These exercises are for after you’ve sat with the ideas above. Don’t try to do them in the same session as your first read — that’s cramming.

Worked → faded → blank chain: add_edge

Worked example (read)

The canonical way to add an undirected edge to an adjacency list:

def add_edge(graph, u, v):
  graph.setdefault(u, []).append(v)
  graph.setdefault(v, []).append(u)  # undirected → add the reverse

Faded — fill in the blanks

def add_edge(graph, u, v):
  graph.setdefault(u, [])
  graph.setdefault(v, [])
  # FILL: insert the undirected edge
  ____________________
  ____________________

• Show the answer

  • graph[u].append(v)
    graph[v].append(u)

  • The symmetry of those two lines is the undirected-ness of the graph.

From scratch (no scaffold)

Write build_adjacency_list(edges: list[tuple], directed: bool) -> dict from a blank file.

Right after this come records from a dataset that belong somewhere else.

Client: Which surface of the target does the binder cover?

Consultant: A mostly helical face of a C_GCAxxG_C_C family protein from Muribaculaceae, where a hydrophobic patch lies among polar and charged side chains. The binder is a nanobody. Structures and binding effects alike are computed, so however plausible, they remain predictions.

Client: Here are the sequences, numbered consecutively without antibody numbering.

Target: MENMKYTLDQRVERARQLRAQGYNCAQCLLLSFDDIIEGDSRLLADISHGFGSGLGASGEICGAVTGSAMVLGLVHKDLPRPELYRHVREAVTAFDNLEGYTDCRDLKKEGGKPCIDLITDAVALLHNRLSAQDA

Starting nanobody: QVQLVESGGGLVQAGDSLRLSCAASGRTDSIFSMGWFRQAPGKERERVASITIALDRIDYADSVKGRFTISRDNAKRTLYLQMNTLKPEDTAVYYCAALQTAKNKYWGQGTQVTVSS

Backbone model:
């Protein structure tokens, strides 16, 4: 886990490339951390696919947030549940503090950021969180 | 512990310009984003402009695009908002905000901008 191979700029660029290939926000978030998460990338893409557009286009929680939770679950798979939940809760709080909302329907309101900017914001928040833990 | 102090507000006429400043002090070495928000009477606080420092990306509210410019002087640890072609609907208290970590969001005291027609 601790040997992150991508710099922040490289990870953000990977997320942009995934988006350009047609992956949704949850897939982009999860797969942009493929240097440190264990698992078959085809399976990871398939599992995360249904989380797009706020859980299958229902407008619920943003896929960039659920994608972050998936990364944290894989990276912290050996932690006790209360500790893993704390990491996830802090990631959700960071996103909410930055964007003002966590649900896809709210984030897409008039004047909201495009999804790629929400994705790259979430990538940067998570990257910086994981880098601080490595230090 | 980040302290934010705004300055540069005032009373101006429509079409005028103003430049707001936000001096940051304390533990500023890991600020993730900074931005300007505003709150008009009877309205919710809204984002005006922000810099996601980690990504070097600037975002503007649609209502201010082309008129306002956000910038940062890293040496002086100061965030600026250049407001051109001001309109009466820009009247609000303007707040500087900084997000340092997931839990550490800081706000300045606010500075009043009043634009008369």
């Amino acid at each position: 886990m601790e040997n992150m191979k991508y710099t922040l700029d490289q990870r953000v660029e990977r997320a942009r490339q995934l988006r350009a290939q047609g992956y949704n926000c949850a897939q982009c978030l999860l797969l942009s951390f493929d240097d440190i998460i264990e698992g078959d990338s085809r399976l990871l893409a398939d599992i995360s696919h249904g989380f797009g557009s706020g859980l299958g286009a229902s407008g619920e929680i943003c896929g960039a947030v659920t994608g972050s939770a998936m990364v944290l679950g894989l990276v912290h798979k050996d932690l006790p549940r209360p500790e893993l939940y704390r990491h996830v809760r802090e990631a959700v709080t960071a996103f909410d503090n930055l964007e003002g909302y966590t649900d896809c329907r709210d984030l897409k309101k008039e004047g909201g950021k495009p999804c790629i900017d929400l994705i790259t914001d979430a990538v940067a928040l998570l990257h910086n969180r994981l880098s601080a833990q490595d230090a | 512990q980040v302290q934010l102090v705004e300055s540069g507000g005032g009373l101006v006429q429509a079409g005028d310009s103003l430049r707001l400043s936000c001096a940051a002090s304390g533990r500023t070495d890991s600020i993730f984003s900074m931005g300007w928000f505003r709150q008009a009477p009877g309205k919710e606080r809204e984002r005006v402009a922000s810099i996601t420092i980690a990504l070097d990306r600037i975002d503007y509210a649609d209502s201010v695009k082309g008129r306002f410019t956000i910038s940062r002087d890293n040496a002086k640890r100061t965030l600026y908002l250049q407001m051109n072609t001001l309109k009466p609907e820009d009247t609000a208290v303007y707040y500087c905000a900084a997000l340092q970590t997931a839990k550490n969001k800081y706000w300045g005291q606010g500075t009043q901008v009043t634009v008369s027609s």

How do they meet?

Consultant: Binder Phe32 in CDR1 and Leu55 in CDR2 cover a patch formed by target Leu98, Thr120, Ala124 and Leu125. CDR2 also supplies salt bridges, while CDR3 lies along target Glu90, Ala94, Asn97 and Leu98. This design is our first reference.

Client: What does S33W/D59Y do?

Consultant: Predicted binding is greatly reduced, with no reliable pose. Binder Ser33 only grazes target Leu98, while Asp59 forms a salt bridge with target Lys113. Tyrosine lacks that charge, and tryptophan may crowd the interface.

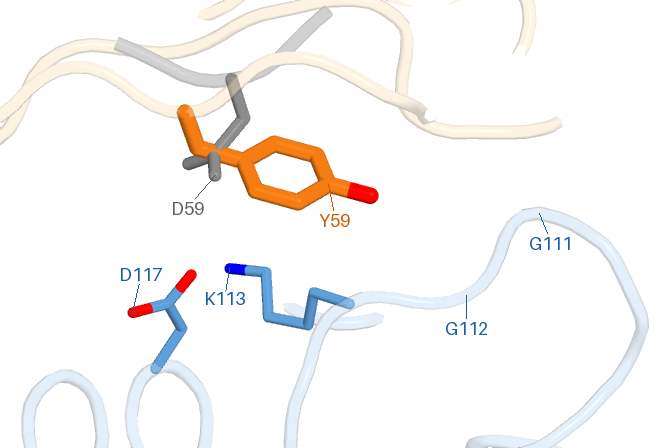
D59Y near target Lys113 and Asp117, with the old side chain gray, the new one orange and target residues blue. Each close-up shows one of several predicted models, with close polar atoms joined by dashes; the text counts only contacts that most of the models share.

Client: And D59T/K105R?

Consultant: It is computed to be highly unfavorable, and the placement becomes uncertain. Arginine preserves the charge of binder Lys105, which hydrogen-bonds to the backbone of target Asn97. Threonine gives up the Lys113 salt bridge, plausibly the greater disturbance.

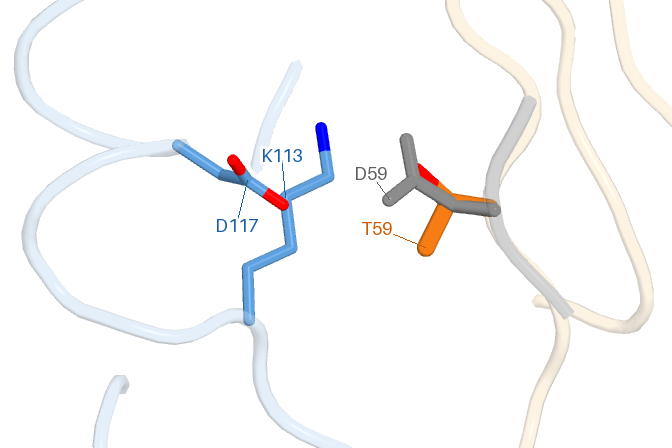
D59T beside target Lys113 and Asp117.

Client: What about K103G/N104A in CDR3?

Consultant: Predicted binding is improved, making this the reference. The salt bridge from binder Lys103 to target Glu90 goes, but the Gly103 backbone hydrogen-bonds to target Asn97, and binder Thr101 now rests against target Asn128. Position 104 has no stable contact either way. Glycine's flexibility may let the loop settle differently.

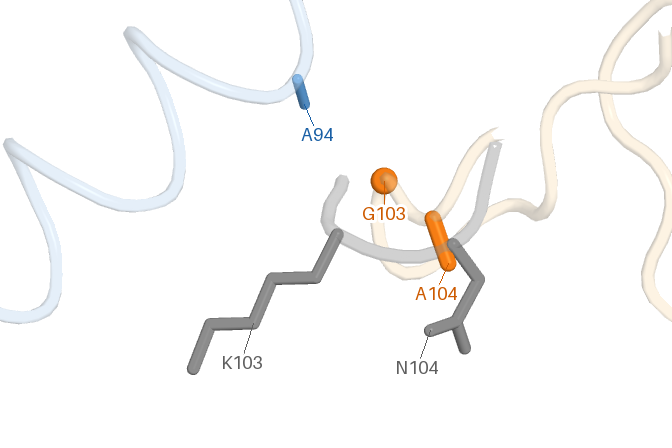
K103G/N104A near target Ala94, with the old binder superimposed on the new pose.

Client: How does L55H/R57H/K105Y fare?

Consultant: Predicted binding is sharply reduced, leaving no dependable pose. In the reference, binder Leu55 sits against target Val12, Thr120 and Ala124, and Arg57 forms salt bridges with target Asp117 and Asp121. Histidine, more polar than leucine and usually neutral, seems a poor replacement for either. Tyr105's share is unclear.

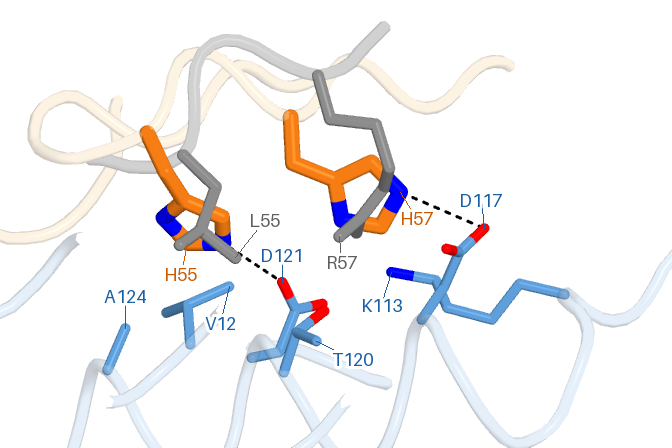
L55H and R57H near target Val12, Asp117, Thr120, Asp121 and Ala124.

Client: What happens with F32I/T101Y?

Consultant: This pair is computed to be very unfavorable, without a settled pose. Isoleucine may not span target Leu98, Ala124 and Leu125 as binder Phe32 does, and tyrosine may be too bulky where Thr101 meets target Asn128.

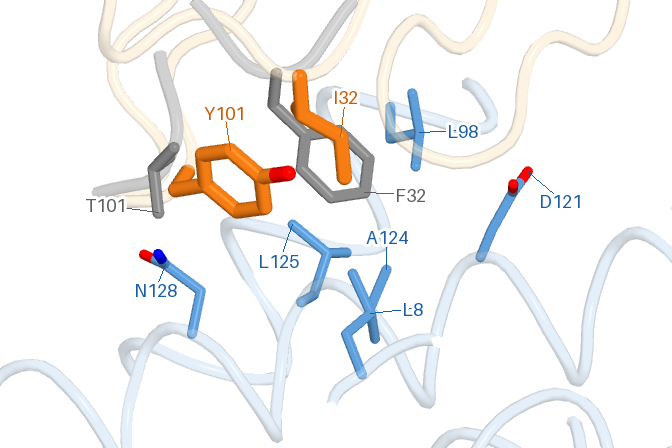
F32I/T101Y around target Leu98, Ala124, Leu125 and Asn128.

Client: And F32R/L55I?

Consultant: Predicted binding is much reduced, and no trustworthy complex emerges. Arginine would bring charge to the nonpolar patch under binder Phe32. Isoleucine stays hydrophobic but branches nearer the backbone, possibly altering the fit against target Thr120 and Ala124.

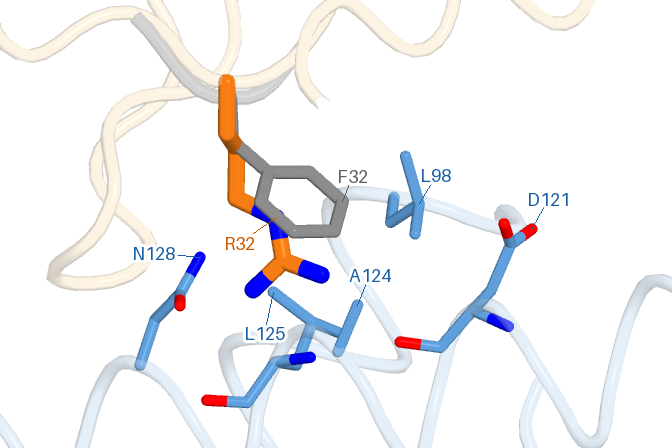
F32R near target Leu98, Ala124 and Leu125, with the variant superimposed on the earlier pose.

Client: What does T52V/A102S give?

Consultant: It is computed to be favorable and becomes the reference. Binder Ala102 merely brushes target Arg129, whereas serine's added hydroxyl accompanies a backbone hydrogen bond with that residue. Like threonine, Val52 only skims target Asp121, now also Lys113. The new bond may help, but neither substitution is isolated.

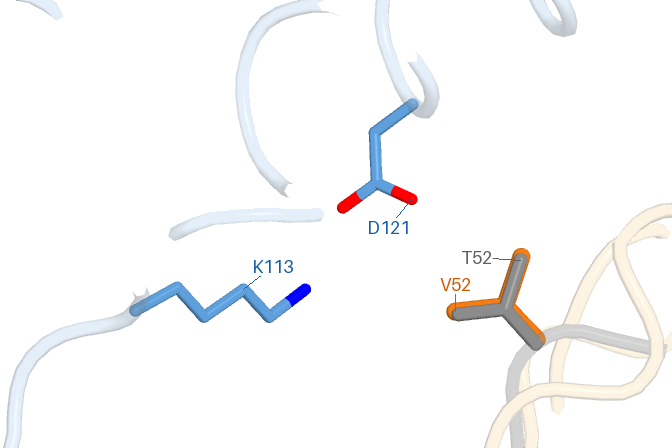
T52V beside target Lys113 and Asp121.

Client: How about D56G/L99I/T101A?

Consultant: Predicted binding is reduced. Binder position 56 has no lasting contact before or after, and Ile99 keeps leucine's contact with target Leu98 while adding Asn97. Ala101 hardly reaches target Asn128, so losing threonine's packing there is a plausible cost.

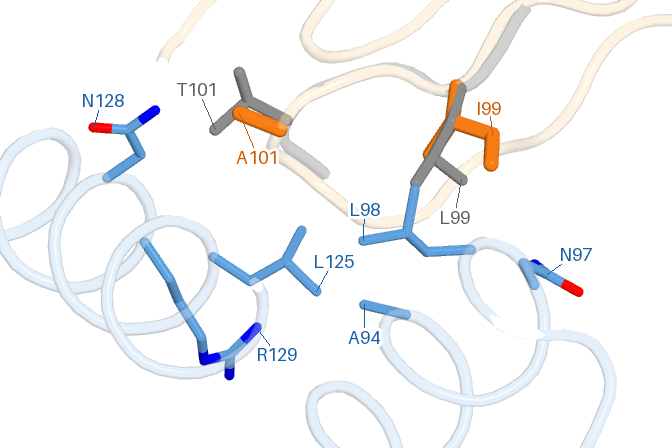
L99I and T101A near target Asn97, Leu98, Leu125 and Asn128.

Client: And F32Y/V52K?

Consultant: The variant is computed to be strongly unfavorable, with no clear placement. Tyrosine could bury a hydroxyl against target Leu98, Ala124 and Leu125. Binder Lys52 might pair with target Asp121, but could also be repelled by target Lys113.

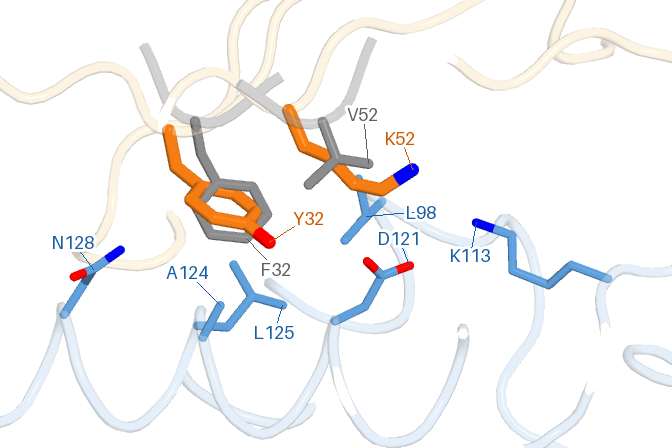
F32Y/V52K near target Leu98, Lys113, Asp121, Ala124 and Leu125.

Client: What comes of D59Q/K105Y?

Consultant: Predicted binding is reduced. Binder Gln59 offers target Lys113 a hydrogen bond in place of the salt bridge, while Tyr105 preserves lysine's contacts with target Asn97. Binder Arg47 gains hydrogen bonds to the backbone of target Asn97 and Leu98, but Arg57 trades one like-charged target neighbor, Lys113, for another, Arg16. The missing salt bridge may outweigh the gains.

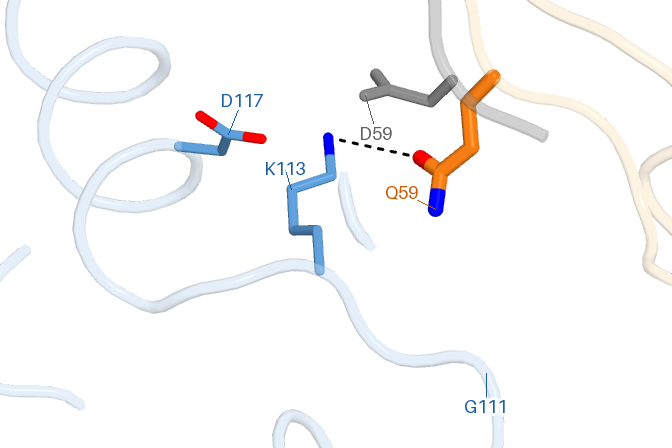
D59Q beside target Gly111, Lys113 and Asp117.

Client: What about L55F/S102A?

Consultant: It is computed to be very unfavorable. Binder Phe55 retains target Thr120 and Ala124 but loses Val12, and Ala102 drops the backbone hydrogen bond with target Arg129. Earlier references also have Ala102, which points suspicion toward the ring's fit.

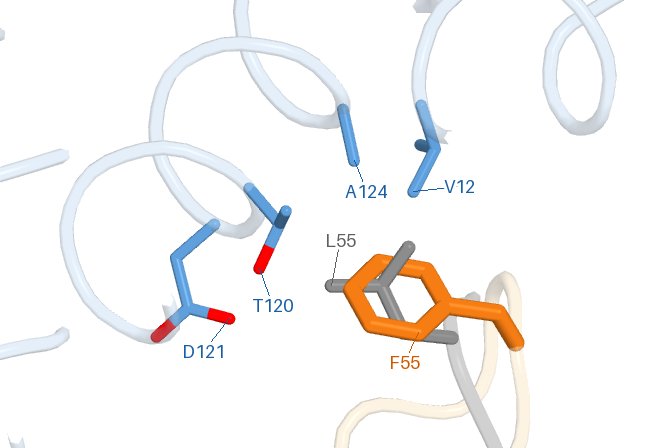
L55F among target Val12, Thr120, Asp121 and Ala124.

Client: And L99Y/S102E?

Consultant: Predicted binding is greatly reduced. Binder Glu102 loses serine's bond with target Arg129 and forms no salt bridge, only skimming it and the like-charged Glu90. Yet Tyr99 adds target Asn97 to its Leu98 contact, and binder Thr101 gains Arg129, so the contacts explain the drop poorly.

Test it on [('A','B'), ('A','C'), ('B','D'), ('C','D')]. Trace it on paper first if the implementation isn’t obvious.

Debug-this

The implementation below tries to build an undirected adjacency list. There are at least two bugs. Predict before running it mentally on [(1,2), (2,3)]:

def build(edges):
  graph = {}
  for u, v in edges:
      graph[u] = graph.get(u, []) + [v]
  return graph

• Show the bugs
  • Bug 1: Edge only added in one direction. Undirected needs both u → v and v → u.
  • Bug 2: Vertex v may never become a key. If v doesn’t appear on the left side of any tuple, it’s missing entirely from the output.
  • Running on [(1,2), (2,3)] produces {1: [2], 2: [3]}. Vertex 3 vanished; reverse links missing.

Teach-it-back

Without notes, write or speak a ~3-sentence answer:

“You’re onboarding a new dev who’s never thought about graphs as a data structure. Why would we ever use an adjacency matrix when it wastes so much memory?”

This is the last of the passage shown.